Stored data entries:
===
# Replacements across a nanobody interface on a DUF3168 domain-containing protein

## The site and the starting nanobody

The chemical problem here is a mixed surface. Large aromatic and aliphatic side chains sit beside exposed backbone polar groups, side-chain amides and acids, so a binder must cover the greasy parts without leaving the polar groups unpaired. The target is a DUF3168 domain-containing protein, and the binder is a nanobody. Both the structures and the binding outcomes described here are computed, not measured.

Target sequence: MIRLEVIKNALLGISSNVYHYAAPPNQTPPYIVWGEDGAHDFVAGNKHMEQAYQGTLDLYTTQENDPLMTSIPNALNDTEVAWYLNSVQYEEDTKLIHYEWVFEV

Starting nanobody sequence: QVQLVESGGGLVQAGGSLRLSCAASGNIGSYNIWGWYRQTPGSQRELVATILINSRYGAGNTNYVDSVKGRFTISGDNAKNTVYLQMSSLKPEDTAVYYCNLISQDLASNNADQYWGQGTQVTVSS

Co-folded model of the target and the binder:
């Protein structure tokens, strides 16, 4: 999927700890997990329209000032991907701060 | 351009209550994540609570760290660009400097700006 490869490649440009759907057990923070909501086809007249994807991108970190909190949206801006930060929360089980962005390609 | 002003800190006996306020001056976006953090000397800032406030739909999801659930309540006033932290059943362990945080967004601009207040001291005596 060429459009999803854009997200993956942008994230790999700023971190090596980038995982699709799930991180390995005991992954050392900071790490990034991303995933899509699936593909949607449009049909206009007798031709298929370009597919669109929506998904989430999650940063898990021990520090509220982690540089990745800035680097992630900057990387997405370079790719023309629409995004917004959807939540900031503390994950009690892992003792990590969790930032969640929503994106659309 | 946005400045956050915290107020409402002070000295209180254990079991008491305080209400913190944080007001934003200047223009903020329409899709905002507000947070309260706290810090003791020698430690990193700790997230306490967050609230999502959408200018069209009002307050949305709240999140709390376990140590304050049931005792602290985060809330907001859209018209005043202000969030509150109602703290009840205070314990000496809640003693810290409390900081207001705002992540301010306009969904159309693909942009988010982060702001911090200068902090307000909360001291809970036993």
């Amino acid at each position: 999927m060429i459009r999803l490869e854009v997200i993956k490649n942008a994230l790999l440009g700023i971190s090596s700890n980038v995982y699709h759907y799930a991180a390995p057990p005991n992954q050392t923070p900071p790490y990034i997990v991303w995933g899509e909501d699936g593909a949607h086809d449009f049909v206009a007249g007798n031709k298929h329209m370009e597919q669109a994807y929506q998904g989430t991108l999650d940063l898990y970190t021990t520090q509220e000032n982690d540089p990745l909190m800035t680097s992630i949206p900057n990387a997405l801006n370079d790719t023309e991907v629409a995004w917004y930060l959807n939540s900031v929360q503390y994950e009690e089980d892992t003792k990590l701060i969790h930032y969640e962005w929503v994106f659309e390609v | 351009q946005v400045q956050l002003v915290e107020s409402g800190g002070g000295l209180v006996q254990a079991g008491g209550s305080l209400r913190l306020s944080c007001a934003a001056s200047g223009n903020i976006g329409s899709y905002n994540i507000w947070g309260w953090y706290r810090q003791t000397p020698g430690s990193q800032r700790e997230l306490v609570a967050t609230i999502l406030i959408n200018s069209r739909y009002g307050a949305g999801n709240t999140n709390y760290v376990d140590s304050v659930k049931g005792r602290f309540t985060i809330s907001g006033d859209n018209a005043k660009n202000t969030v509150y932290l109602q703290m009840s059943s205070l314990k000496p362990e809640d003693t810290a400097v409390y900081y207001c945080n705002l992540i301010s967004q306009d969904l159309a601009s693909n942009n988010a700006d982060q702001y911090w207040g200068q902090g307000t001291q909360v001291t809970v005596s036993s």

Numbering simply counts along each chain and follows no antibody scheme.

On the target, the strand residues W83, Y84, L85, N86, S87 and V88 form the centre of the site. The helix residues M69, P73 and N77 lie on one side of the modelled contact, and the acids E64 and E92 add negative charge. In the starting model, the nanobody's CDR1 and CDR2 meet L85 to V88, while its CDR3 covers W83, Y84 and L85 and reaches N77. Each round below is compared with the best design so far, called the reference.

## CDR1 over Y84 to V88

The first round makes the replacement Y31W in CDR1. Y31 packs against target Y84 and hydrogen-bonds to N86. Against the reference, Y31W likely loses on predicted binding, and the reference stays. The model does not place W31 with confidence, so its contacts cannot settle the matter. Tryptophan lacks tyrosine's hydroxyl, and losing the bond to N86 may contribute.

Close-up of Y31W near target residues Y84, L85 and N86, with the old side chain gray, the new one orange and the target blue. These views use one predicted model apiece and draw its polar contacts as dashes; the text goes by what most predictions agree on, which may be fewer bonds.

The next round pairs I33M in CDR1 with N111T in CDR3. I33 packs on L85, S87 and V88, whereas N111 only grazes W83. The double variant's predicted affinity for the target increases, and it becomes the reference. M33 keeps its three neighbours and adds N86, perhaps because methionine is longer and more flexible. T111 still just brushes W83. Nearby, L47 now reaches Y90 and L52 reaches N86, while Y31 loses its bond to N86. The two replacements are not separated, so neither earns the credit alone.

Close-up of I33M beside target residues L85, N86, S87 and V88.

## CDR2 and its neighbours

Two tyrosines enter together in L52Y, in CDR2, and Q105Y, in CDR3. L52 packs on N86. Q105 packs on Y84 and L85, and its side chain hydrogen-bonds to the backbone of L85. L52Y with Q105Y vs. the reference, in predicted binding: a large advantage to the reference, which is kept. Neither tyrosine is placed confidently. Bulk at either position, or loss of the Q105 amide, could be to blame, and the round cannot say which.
===
> **Directions**:
Above are some records; copy each line there that contains "containing".

> **Result**:
# Replacements across a nanobody interface on a DUF3168 domain-containing protein
The chemical problem here is a mixed surface. Large aromatic and aliphatic side chains sit beside exposed backbone polar groups, side-chain amides and acids, so a binder must cover the greasy parts without leaving the polar groups unpaired. The target is a DUF3168 domain-containing protein, and the binder is a nanobody. Both the structures and the binding outcomes described here are computed, not measured.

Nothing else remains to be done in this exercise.